Weekend brunch is a definite highlight. Ruiz cherry-picks components from dinner and then skillfully repackages them into an appealing dozen or so egg-centric dishes. Get this: The average price is $9.
Fluffy scrambled eggs are dressed with layers of flavors: a hearty black bean purée, a lively guajillo sauce and a cool salsa verde. Steak and eggs means slices of that tender jalapeno-marinated beef with a pair of fried eggs, a side of brown rice and a garden-fresh pico de gallo.
My favorite is easily the pair of over-easy fried eggs laid out on rice and splashed with a rich mole of sweet plantains, pineapple, golden raisins, pine nuts and fragrant traces of cinnamon. Turns out it’s a family recipe, passed down from Ruiz’s maternal great-grandmother.
“The things that I do, I always have a memory,” he said.
Nothing comes out of the oven, baked goods-wise, but there’s a slight consolation from the griddle, which turns out tender (and uncharacteristically not-too-sweet) cornmeal pancakes that are dotted with flavorful kernels of roasted sweet corn.
Academics focusing on entrepreneurship would find a riveting case study in Ruiz. Chicago-based Lettuce Entertain You Enterprises sent him to the Twin Cities in 1992 to open Tucci Benucch at the Mall of America, and from there he developed a specialty — launching huge eatertaineries — including the Rainforest Cafe and Planet Hollywood.

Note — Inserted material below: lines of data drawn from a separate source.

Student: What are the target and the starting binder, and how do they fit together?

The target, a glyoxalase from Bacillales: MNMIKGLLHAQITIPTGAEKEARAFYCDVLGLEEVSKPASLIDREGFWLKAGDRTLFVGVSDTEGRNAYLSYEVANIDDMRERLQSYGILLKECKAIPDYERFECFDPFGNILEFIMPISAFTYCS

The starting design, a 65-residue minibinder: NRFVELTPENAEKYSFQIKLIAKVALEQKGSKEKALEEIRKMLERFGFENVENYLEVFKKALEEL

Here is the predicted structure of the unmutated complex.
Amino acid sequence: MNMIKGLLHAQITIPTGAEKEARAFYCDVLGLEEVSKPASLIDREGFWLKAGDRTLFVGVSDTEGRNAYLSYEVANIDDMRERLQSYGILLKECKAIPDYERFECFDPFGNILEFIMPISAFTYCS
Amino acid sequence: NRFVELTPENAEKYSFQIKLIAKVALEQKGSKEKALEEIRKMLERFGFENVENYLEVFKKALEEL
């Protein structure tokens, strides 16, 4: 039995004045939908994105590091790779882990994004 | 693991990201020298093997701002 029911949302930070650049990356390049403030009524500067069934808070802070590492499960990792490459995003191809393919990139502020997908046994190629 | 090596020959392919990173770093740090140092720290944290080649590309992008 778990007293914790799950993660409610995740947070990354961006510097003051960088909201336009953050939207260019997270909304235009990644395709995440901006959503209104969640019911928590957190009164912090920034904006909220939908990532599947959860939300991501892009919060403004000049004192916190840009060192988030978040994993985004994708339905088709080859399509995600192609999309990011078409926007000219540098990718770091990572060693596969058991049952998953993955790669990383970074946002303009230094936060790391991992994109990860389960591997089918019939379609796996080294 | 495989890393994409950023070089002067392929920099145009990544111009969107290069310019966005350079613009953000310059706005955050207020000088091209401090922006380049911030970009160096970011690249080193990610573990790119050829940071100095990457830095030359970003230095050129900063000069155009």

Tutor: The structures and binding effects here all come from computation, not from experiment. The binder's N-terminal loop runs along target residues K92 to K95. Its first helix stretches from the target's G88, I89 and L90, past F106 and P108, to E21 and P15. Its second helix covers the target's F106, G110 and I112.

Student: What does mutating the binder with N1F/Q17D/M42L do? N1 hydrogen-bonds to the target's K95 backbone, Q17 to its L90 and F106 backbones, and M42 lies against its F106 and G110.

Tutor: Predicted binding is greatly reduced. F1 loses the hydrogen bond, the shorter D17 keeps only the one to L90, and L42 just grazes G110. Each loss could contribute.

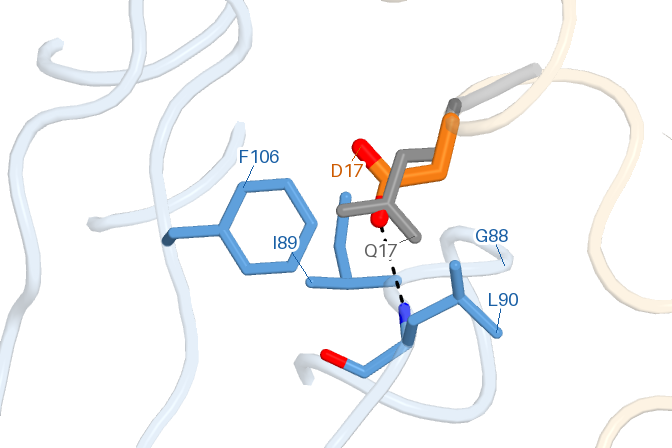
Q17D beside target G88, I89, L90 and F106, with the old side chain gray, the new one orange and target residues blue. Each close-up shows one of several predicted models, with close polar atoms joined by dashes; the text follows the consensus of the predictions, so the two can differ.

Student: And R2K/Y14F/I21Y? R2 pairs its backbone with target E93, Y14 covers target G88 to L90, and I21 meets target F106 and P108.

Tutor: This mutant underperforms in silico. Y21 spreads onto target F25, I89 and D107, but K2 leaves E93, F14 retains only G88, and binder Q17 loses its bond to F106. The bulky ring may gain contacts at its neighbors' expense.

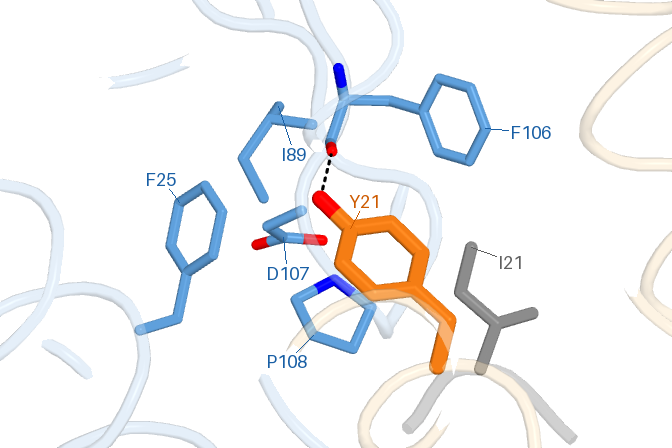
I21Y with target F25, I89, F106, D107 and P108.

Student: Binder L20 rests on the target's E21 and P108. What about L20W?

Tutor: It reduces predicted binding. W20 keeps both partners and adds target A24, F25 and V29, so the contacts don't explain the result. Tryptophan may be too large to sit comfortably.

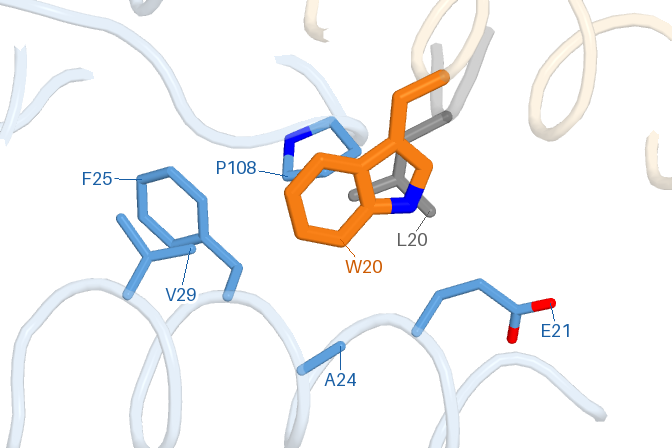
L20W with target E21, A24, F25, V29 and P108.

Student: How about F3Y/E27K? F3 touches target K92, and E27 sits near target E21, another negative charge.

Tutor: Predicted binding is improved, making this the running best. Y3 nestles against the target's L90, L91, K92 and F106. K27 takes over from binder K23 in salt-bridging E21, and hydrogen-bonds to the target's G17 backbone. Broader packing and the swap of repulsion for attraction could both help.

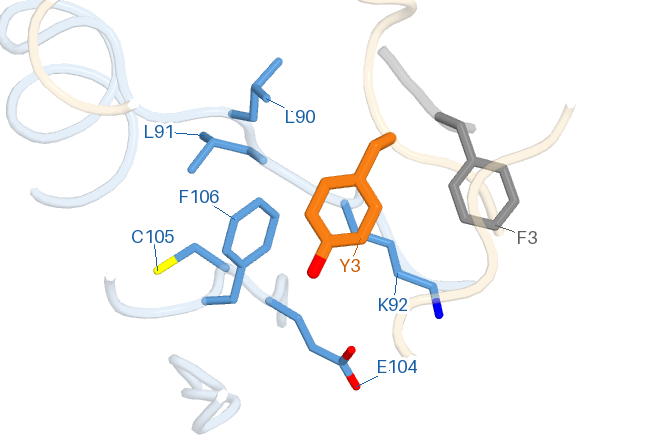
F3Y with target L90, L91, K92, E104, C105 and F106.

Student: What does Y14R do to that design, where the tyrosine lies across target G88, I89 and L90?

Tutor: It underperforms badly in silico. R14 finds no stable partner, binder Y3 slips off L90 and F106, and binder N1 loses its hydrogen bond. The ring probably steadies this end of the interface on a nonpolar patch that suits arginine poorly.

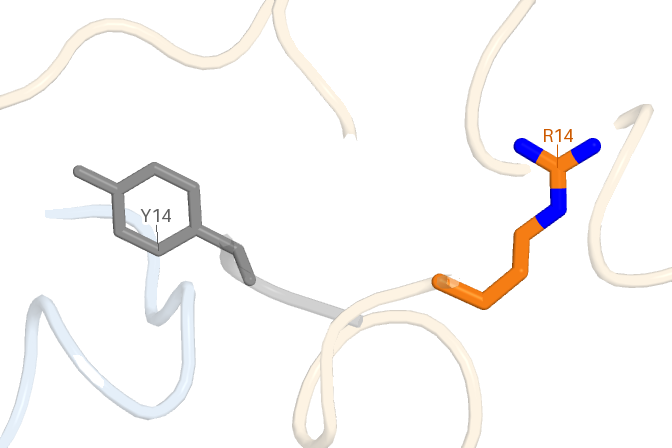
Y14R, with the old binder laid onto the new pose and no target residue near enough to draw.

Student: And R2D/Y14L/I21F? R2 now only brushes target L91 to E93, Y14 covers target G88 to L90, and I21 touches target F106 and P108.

Stints at Cafe Un Deux Trois, Zelo and Prima followed. Ruiz took over El Meson and ran it for a dozen years, closing it in 2012. Cafe Limon and Indio came and went during that time, and then Ruiz began to plot his complete takeover of Grand Avenue. That’s Minneapolis, not St. Paul.
Cafe Ena (at 46th Street) appeared in 2009. Tapas-focused Rincón 38 (at 38th Street) materialized in 2013, and La Fresca (at 48th Street) followed a year later. Ruiz debuted La Ceiba Bistro in the city’s Powderhorn neighborhood this past spring.
Channeling the knowledge he picked up opening all those big chain restaurants, multifaceted Ruiz saves cash by building his restaurants himself, or acting as general contractor.
At La Fresca, he’s managed to squeeze 40 elbow-to-elbow seats into a cramped, colorful dining room, and another 10 in the adjacent sneeze of a bar. Such close quarters encourage that most un-Minnesotan of all activities, conversing with strangers.
For that, chef Ruiz — along with that ceviche — you have earned my undying gratitude.